The question asked is why the value of limiting friction for any 2 given surfaces is independent of the shape or area of the surface in contact so long as normal reaction remains same.
The surface of bodies is not smooth, it has irregularities on a microscopic level. The frictional force between bodies is due to these irregularities interacting with each other. If one were to determine the actual surface area of two bodies that is in contact, it is much smaller than that of the apparent contact area when they are placed such that they are in contact.
If the normal reaction between the two bodies is increased, the microscopic irregularities are deformed such that there is an increase in the actual area of interaction between the bodies that results in the force of friction. It is this deformation of the surface of bodies due to the normal force that makes the frictional force independent of the shape and apparent area of contact and dependent only on the normal force.
Limiting friction is the maximum value of static friction which operates when a body is just going to start sliding over the surface of another body. It depends upon the nature of the surface but independent of the area of surface, provided the normal reaction remains unaltered.
`rArr F = mu_s*N`
`mu_s` is the coefficient of limiting friction.

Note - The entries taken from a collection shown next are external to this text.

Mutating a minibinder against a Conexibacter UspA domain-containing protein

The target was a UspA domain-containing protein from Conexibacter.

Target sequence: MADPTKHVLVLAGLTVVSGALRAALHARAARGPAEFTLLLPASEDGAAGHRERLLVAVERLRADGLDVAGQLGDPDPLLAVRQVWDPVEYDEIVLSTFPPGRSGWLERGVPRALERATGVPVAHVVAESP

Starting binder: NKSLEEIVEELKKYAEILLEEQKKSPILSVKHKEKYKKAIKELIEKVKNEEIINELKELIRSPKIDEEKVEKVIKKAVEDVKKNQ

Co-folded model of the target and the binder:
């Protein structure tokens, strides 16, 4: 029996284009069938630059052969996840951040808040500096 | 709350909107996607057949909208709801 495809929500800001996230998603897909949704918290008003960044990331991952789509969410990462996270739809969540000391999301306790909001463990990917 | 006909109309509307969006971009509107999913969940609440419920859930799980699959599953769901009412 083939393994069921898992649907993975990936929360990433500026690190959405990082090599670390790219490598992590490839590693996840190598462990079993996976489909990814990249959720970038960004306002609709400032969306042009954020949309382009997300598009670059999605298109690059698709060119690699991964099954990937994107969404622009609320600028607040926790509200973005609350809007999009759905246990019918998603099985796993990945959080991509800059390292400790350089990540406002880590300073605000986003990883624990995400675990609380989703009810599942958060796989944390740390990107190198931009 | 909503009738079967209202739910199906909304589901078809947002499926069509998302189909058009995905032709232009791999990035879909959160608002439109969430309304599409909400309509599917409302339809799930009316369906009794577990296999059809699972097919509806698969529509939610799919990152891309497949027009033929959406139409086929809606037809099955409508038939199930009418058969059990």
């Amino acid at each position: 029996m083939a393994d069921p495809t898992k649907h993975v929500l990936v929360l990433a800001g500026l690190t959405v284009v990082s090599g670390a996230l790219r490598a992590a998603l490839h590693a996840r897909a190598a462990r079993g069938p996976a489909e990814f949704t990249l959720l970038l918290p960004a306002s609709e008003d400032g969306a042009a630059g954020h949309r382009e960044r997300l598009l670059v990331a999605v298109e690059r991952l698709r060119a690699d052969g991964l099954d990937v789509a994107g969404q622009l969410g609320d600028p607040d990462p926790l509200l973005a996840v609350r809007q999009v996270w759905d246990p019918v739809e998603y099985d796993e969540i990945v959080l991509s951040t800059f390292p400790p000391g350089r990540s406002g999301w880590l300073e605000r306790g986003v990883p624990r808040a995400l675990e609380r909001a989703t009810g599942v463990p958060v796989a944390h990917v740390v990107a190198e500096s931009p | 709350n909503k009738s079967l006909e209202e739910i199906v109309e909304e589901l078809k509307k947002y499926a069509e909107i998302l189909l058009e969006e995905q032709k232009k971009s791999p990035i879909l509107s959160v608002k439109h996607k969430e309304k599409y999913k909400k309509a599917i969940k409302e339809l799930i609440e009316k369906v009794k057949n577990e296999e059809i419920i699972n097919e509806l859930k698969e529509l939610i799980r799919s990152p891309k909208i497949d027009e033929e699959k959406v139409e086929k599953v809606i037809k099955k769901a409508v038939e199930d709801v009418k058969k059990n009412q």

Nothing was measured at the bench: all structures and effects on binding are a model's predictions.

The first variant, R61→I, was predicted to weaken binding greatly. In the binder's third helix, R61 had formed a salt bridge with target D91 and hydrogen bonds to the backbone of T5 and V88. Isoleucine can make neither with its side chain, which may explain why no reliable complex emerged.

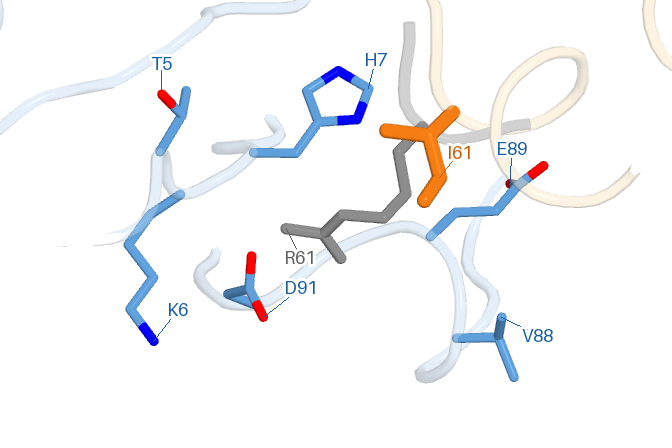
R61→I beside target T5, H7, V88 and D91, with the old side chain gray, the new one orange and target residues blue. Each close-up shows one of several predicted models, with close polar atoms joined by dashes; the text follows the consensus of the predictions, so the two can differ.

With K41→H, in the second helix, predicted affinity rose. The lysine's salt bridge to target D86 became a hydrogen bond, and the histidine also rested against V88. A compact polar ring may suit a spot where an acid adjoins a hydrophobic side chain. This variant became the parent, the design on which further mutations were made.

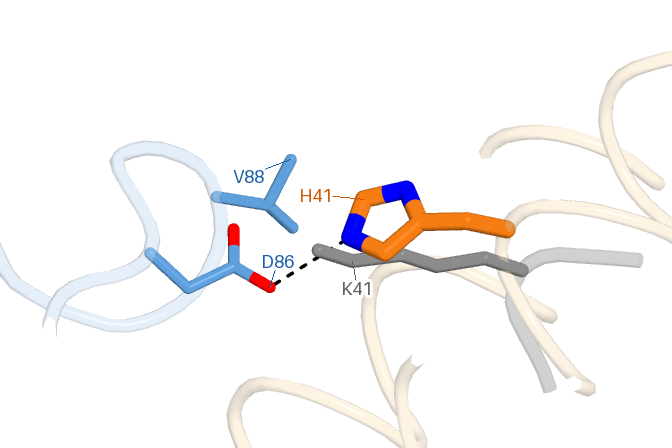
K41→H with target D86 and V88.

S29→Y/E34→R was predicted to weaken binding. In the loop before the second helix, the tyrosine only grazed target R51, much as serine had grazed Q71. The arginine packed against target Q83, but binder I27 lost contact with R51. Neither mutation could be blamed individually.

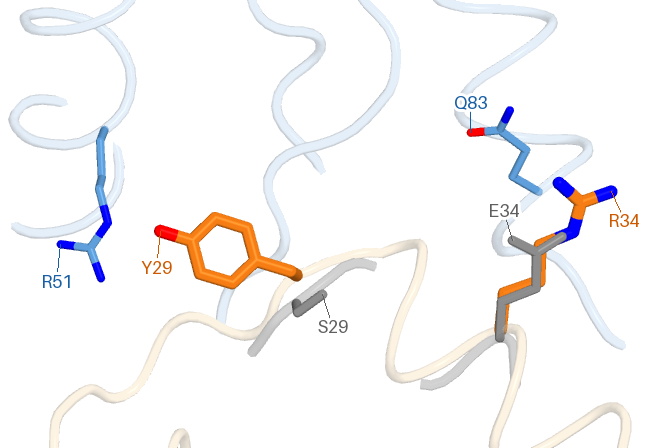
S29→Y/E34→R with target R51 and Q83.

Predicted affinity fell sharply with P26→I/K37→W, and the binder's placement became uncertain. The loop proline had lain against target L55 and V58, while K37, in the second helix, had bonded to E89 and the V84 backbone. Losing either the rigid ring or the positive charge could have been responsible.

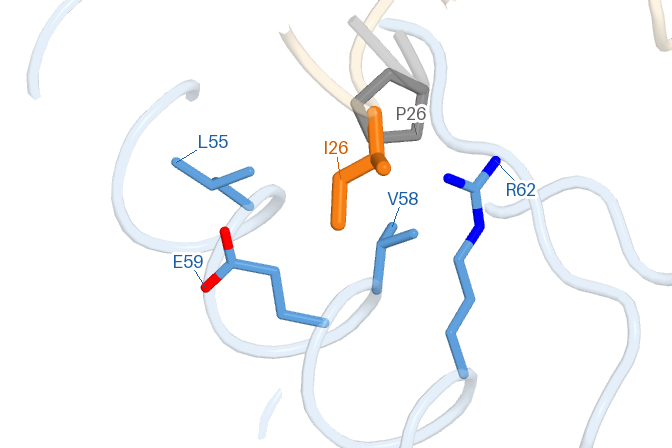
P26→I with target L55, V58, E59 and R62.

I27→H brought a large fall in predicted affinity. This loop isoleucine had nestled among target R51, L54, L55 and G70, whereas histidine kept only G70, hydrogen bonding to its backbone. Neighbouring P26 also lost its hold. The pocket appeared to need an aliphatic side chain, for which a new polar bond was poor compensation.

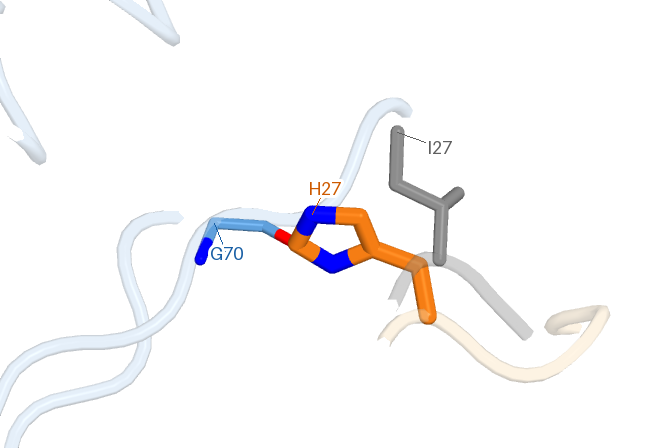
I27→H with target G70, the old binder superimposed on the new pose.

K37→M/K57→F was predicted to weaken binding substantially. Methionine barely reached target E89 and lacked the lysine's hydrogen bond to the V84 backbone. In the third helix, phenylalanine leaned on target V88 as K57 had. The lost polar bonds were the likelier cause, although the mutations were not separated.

This rule of limiting friction can be verified easily through a simple experiment. Consider a wooden block placed on a horizontal surface and attached to a string which passes over a frictionless pulley carrying a scale pan at the free end. Add weights in the scale pan till the wooden block just starts sliding. Repeat the experiment by placing the block on its side and on its base. It will be observed that the weights required to overcome the limiting friction is same in both the cases, though the surface area of contact is clearly different in the two situations.